What Is a Bimanual Exam and What Does It Check For?

The bimanual pelvic examination is a standard component of a comprehensive physical assessment focused on the female reproductive organs. It is a manual technique that allows a healthcare provider to assess internal structures that are otherwise not visible. The procedure is named for the use of two hands, which work together to gather tactile information about the organs located deep within the pelvic cavity. This examination provides an immediate evaluation of reproductive health.

Defining the Bimanual Pelvic Exam

The core purpose of the bimanual exam is to manually assess the size, shape, consistency, and mobility of the internal pelvic organs. These organs include the uterus, the adnexa (which encompasses the fallopian tubes and ovaries), and the cervix. The tactile nature of this assessment provides a three-dimensional sense of structures that cannot be fully evaluated by visual inspection alone.
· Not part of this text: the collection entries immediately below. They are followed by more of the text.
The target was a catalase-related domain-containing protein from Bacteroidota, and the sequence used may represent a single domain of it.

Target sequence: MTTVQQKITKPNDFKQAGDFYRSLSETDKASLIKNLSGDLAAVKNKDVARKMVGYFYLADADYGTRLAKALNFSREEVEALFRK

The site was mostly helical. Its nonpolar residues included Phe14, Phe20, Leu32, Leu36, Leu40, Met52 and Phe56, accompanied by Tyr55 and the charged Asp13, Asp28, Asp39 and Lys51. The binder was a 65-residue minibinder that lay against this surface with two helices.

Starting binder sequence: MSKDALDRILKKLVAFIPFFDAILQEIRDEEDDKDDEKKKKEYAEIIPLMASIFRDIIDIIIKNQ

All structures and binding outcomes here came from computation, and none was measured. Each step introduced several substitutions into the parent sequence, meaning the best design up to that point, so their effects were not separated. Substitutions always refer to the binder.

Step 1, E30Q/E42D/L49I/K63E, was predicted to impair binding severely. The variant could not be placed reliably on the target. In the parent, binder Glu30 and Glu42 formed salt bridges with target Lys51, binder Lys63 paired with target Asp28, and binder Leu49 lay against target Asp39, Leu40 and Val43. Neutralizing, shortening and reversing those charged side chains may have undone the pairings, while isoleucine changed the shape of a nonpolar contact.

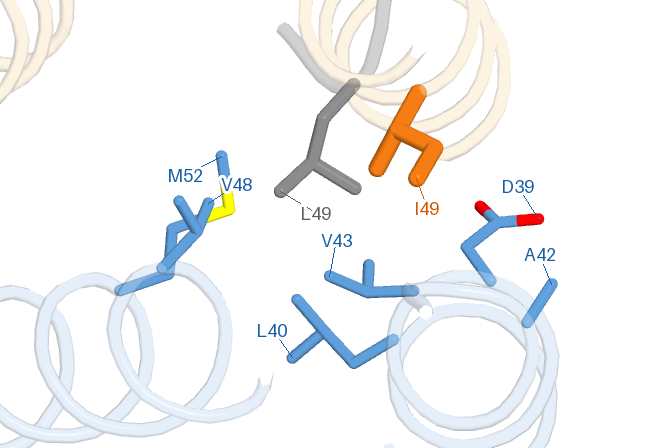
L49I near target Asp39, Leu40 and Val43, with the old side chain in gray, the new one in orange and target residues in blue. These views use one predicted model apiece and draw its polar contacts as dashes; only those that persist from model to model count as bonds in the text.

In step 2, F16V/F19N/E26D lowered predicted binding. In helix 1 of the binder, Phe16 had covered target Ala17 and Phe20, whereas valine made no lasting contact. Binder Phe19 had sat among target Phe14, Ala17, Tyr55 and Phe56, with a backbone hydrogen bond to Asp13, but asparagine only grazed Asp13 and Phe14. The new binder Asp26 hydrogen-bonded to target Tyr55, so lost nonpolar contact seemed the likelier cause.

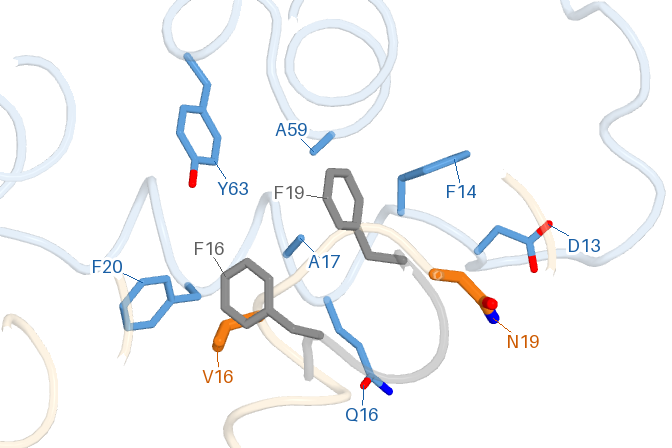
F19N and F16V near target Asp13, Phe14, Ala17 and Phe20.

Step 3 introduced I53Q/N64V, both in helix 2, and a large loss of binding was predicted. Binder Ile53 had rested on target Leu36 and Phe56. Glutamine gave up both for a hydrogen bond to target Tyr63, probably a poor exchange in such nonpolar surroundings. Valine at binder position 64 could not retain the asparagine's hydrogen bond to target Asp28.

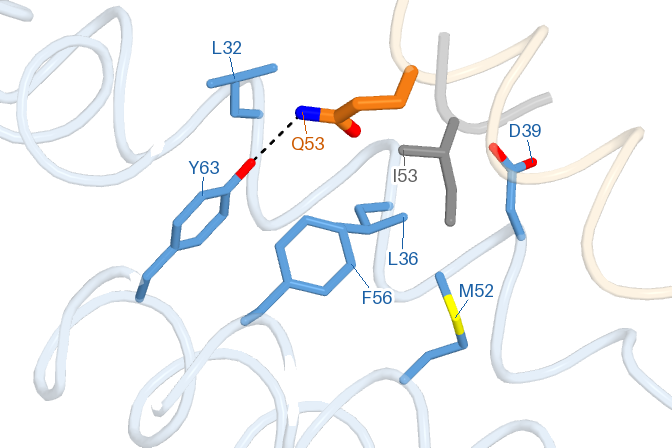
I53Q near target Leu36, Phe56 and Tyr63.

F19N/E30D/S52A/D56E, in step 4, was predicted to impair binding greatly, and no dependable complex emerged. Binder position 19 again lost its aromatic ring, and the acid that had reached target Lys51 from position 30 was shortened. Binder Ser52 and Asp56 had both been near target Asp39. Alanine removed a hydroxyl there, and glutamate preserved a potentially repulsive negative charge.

By placing one hand externally and one hand internally, the provider is able to sandwich the pelvic organs. This technique allows for the palpation of structures like the uterus. Feeling the organs allows the provider to determine if they are firm or soft, smooth or irregular, and fixed or freely movable within the pelvic space.
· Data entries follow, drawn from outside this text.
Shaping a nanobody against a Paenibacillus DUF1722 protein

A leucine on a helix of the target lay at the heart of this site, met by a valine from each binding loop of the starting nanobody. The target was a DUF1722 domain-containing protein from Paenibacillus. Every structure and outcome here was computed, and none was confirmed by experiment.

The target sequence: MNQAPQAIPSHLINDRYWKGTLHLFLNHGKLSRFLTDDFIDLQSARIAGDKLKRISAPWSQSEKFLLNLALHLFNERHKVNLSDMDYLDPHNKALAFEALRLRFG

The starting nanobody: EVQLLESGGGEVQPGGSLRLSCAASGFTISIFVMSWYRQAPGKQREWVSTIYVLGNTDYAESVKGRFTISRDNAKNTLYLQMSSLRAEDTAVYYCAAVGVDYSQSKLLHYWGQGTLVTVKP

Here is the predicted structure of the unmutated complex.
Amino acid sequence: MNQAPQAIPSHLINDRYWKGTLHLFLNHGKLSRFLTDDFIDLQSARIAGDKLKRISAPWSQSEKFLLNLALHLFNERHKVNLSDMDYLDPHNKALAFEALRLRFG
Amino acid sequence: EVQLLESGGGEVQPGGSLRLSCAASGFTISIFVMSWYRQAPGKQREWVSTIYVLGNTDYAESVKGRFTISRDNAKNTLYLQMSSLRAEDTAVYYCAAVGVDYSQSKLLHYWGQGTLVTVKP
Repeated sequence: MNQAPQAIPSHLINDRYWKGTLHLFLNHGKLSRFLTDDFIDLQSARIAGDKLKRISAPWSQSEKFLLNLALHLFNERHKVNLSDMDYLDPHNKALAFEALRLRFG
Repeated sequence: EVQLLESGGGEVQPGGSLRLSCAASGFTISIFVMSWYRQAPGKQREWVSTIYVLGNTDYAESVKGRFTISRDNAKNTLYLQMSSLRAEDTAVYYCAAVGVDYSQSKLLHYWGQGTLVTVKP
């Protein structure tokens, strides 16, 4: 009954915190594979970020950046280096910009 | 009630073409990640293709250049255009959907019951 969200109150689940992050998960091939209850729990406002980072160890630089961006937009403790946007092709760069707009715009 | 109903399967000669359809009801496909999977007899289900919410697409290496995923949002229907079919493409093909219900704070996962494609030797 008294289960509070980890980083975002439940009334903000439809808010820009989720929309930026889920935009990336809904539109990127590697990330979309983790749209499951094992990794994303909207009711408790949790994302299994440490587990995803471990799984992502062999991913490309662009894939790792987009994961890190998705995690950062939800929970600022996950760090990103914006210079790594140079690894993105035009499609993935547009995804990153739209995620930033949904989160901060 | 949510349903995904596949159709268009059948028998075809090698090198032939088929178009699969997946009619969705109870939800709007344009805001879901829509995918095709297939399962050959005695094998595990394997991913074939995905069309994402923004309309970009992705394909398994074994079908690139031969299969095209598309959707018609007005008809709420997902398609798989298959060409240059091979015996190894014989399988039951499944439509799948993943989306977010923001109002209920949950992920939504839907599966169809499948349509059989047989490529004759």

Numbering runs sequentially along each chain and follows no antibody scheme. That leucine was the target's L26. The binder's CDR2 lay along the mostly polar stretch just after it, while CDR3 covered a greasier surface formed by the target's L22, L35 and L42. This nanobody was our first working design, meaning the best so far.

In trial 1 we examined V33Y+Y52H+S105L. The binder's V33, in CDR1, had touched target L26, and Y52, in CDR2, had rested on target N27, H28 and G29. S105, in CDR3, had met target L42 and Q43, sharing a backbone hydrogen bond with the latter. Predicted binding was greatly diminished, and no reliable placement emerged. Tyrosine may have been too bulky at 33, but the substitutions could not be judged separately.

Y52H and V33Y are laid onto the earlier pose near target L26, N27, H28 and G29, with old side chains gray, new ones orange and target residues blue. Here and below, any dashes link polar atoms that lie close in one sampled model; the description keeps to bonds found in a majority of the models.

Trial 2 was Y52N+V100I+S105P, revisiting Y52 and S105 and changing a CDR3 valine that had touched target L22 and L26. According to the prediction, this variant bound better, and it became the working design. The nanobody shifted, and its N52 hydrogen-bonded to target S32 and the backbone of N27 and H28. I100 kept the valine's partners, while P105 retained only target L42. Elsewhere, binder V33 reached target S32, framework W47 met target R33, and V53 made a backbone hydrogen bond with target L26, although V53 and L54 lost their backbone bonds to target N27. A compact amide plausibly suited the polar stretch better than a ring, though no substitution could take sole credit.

The Step-by-Step Procedure

The procedure begins after the visual inspection and speculum examination are complete, with the patient lying on the examination table in the dorsal lithotomy position. The healthcare provider will first lubricate their gloved dominant hand, typically inserting the index and middle fingers gently into the vagina. These internal fingers are advanced until they reach the cervix, which is palpated to check its consistency and position.
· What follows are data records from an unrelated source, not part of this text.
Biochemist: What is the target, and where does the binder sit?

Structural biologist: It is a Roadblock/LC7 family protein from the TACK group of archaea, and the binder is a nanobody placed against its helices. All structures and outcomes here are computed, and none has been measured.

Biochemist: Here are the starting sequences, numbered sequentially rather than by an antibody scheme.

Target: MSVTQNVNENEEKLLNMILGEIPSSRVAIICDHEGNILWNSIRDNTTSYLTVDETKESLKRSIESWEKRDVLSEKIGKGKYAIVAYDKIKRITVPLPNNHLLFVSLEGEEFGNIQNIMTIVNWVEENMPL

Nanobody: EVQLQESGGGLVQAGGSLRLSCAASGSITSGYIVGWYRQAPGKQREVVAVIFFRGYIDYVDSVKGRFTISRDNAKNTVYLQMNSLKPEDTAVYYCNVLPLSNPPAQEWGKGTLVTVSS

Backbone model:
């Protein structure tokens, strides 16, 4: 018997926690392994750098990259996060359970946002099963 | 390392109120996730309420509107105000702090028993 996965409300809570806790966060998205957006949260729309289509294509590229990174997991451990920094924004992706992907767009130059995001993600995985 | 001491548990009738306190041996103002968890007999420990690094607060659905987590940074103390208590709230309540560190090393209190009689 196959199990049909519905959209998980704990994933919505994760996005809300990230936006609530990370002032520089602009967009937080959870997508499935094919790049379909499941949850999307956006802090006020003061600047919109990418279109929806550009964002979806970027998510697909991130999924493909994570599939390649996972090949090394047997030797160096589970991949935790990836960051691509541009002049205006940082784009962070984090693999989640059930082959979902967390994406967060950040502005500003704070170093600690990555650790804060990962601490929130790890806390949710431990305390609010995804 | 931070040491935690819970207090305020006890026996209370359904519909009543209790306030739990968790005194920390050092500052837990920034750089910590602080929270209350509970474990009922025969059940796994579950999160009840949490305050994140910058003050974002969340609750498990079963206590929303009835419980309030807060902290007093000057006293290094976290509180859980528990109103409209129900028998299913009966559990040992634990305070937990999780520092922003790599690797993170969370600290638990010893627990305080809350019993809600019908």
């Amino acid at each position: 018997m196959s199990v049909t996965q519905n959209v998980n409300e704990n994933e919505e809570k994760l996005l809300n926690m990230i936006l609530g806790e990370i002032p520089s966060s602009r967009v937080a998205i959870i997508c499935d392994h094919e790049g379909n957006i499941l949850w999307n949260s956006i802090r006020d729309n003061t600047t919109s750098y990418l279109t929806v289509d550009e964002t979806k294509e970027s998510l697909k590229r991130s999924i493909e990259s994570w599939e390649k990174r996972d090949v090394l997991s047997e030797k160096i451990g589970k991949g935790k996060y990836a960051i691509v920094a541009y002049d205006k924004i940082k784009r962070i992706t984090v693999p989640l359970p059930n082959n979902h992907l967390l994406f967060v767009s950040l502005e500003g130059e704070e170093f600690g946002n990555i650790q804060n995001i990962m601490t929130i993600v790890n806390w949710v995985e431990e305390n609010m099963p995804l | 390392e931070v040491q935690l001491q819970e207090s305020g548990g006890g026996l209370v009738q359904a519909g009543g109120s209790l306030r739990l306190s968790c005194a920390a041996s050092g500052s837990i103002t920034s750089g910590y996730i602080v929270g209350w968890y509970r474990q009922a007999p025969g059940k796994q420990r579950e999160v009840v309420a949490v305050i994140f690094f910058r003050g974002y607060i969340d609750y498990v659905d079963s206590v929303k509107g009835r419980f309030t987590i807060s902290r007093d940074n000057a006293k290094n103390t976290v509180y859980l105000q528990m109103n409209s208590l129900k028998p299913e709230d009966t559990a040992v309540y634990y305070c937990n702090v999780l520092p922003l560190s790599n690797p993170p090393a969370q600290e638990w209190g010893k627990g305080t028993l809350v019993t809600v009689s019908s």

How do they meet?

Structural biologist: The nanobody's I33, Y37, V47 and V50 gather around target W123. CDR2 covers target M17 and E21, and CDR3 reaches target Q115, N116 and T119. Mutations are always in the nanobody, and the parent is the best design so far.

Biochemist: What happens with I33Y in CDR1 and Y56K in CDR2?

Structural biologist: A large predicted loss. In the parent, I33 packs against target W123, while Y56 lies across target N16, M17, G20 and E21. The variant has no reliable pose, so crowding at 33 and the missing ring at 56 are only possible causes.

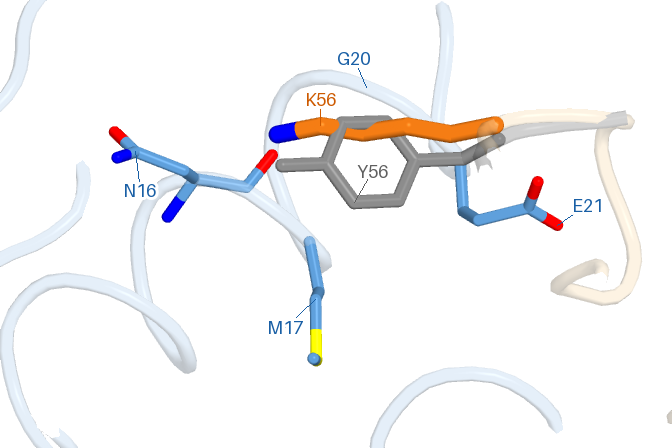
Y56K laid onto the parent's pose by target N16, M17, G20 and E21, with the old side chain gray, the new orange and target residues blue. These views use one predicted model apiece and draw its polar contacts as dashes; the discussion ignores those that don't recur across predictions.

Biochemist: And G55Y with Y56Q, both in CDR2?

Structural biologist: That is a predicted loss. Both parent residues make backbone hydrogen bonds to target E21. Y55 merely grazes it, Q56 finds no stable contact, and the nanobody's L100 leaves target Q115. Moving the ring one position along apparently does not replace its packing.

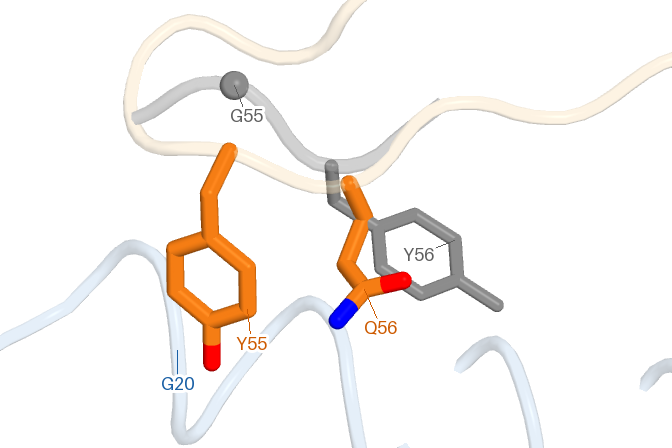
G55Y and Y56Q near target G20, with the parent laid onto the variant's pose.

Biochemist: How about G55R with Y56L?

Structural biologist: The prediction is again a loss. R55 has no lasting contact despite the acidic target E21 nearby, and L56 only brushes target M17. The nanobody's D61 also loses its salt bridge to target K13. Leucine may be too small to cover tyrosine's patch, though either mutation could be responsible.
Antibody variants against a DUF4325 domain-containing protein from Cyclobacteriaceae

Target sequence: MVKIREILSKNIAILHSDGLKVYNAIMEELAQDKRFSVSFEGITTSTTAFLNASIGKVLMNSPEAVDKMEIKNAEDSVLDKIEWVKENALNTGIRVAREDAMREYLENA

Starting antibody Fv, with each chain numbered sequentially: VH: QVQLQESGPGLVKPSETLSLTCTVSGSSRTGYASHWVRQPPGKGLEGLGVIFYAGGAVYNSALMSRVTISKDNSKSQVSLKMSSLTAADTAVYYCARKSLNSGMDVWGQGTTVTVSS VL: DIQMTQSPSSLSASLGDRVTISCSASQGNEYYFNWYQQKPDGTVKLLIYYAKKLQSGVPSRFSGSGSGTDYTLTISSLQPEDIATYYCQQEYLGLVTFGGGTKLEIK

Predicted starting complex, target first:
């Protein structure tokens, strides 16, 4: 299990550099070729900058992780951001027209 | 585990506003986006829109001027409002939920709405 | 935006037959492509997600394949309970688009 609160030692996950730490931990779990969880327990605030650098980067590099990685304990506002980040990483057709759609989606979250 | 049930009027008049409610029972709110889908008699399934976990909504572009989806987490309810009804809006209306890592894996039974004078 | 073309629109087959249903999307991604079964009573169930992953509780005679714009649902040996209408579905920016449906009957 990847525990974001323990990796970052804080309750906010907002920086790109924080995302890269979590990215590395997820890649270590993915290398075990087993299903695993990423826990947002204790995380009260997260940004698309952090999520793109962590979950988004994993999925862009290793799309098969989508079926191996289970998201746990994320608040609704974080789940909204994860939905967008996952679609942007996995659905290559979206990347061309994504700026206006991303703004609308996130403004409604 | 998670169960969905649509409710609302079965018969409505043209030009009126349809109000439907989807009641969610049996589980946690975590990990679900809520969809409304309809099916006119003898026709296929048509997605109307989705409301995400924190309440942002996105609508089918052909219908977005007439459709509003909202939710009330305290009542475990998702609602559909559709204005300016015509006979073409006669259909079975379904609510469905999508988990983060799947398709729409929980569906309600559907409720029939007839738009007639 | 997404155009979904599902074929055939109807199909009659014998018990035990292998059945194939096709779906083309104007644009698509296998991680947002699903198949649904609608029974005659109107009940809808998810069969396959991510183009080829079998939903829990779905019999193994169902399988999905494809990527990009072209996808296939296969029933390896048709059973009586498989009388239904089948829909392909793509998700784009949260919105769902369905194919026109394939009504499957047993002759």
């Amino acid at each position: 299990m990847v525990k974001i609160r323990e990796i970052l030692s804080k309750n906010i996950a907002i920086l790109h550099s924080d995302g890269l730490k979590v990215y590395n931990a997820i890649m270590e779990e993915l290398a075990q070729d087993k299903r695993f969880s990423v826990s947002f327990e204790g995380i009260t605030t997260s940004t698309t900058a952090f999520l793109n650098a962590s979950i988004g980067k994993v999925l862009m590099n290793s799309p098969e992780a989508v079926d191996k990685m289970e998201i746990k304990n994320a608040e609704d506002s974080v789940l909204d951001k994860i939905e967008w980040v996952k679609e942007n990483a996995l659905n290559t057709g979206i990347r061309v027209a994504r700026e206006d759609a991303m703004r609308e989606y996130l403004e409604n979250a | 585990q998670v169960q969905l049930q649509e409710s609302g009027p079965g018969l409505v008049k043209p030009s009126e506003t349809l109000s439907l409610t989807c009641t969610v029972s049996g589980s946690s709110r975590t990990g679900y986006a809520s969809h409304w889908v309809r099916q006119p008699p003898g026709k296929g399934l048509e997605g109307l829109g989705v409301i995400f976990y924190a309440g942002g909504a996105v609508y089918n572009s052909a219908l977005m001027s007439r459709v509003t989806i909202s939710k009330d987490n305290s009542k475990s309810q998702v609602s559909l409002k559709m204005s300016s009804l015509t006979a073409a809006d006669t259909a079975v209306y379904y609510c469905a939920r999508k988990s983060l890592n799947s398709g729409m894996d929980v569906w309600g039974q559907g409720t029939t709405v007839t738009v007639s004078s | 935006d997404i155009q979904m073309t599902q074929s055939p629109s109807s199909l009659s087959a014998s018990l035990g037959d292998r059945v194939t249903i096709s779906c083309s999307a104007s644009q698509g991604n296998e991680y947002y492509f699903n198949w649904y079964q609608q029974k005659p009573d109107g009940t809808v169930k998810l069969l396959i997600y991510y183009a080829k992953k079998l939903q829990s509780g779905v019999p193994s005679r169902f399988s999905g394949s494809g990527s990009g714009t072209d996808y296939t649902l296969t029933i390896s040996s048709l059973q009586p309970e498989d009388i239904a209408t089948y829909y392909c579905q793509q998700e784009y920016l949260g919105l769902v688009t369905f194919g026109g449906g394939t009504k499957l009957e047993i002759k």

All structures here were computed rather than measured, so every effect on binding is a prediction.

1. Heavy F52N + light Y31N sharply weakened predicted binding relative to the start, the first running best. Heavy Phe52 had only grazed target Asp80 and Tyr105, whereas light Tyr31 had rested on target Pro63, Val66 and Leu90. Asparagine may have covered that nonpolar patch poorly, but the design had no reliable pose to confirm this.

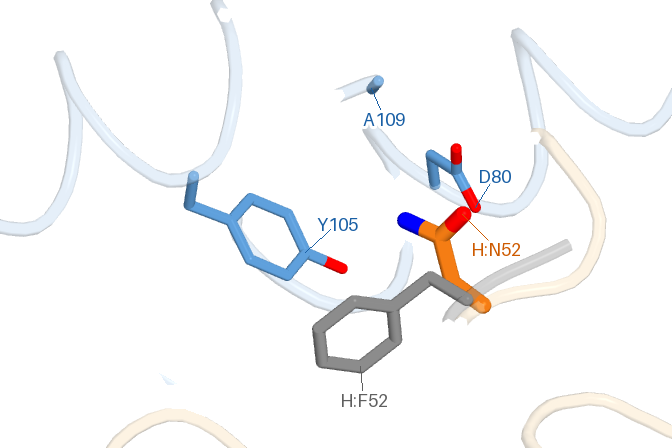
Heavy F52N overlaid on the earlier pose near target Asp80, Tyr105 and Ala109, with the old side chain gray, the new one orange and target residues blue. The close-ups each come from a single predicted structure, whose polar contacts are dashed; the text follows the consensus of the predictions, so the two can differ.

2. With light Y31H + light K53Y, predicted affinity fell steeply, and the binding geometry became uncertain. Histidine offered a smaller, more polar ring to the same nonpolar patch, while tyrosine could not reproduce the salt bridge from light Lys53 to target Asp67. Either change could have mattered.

The provider then places their non-dominant hand flat on the patient’s lower abdomen. The internal and external hands work together, with the internal fingers lifting the pelvic structures upward while the external hand presses downward. This coordinated pressure allows the provider to effectively palpate the uterus, assessing its dimensions and orientation, such as whether it is tilted forward (anteverted) or backward (retroverted).

Following the assessment of the uterus, the provider repositions the hands to evaluate the adnexa. The internal fingers move into the lateral fornices of the vagina while the external hand sweeps across the corresponding lower abdominal quadrant. This movement attempts to feel the ovaries and fallopian tubes, which are often not palpable unless they are enlarged. The provider also checks for cervical motion tenderness, which is pain experienced when the cervix is moved side to side.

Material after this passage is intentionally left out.